Records from a data source:

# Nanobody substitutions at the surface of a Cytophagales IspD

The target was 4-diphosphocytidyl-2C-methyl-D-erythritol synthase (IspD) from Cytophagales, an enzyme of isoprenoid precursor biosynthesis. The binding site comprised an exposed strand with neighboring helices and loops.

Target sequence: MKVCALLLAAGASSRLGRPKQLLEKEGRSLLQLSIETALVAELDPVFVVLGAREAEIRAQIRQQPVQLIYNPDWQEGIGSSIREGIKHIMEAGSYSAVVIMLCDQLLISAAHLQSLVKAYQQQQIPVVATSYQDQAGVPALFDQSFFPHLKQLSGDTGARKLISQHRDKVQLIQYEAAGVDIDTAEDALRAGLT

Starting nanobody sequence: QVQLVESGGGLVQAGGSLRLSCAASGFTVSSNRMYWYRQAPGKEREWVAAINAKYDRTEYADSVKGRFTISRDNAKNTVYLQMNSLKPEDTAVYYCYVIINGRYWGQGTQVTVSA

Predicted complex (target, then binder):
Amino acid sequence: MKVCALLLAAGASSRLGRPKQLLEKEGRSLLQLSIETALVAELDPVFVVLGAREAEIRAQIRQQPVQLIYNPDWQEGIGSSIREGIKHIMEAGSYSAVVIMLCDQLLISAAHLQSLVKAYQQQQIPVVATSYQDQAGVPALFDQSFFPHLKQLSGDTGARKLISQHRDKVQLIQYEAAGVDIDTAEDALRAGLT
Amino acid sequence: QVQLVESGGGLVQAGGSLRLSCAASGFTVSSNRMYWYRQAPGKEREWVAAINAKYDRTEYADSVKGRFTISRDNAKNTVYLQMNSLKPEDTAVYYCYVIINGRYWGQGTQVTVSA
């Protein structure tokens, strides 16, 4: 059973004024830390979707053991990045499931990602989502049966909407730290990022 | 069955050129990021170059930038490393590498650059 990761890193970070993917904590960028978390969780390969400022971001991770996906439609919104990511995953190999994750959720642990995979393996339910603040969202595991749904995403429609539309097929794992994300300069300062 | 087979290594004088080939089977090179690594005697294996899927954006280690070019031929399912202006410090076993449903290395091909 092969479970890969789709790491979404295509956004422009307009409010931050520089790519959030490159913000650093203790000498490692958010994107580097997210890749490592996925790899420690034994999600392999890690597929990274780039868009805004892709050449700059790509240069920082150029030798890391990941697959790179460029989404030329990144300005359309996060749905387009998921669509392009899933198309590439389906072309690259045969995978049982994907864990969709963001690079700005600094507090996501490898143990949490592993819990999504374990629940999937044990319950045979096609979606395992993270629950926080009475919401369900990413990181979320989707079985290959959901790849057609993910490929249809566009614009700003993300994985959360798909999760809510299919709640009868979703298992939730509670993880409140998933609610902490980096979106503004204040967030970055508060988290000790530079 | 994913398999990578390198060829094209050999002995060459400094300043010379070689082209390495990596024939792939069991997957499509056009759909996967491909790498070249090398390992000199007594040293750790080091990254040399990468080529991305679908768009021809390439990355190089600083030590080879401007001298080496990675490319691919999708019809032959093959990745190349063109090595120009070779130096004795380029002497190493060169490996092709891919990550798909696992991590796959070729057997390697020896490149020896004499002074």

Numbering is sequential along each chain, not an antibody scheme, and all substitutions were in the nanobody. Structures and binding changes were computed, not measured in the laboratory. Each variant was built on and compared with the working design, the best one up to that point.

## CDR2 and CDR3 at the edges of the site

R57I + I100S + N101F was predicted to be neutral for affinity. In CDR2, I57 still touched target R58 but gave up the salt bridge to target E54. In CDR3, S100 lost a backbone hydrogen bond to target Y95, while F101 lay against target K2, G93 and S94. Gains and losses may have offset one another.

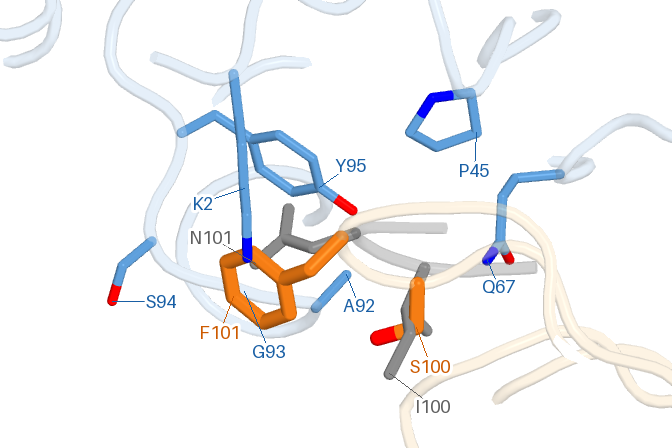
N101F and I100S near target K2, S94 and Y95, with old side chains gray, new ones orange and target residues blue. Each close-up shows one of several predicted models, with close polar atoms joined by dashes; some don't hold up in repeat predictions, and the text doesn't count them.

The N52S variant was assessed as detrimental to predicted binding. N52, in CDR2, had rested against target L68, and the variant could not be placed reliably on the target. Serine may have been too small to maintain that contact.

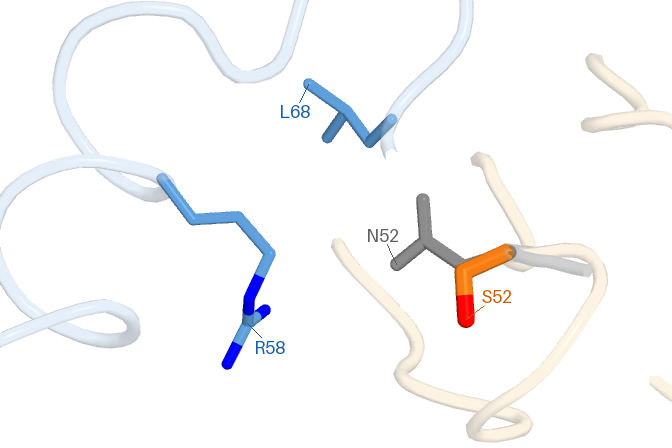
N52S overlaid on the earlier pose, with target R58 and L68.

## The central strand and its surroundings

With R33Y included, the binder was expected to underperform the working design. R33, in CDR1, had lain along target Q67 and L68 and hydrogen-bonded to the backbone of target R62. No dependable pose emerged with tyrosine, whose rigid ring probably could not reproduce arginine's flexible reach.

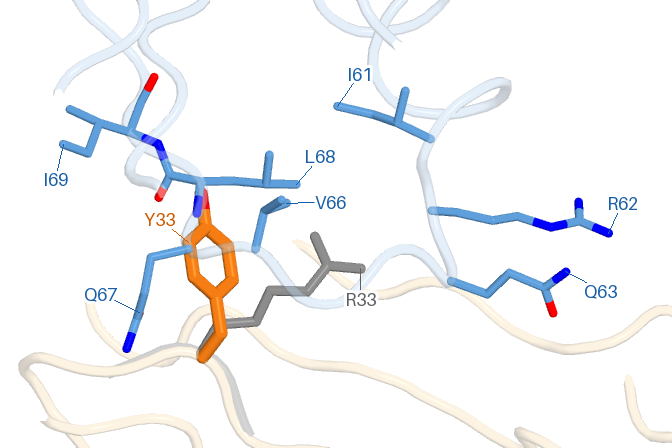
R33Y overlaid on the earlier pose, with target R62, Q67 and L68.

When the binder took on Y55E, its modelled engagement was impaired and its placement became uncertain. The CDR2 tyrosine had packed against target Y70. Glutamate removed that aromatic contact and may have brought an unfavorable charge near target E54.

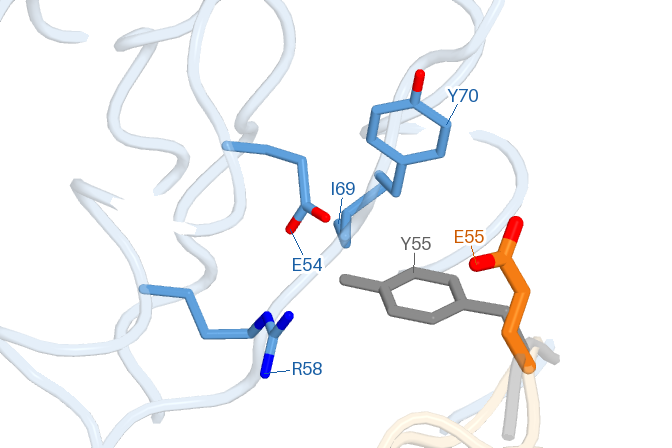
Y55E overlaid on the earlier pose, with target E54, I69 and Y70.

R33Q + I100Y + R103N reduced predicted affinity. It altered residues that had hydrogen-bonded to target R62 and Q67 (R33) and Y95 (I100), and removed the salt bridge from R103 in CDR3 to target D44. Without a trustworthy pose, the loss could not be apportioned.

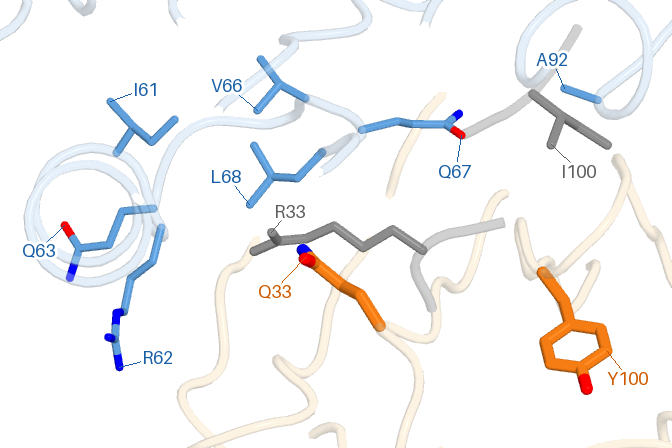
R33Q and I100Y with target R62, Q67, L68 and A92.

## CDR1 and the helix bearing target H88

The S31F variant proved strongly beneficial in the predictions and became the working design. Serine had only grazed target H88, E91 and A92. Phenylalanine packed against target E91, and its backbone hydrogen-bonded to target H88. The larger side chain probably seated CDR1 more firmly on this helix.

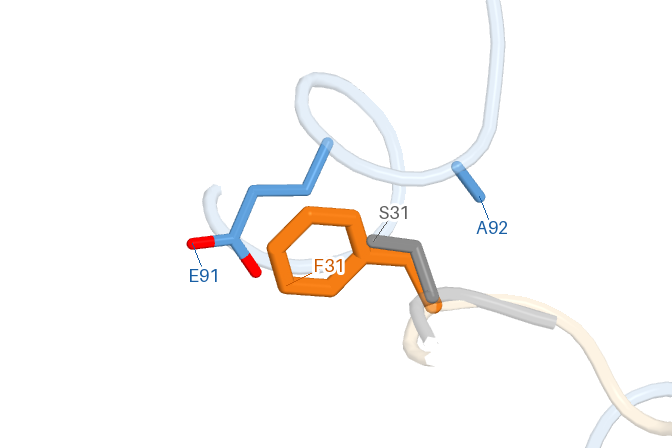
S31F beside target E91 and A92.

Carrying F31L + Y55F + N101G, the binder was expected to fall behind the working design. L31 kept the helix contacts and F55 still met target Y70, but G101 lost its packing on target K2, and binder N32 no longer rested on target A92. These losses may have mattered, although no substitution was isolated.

### Exercise goal
The answer must be every line of the entries that includes the word "Cytophagales".

### Answer for the task
# Nanobody substitutions at the surface of a Cytophagales IspD
The target was 4-diphosphocytidyl-2C-methyl-D-erythritol synthase (IspD) from Cytophagales, an enzyme of isoprenoid precursor biosynthesis. The binding site comprised an exposed strand with neighboring helices and loops.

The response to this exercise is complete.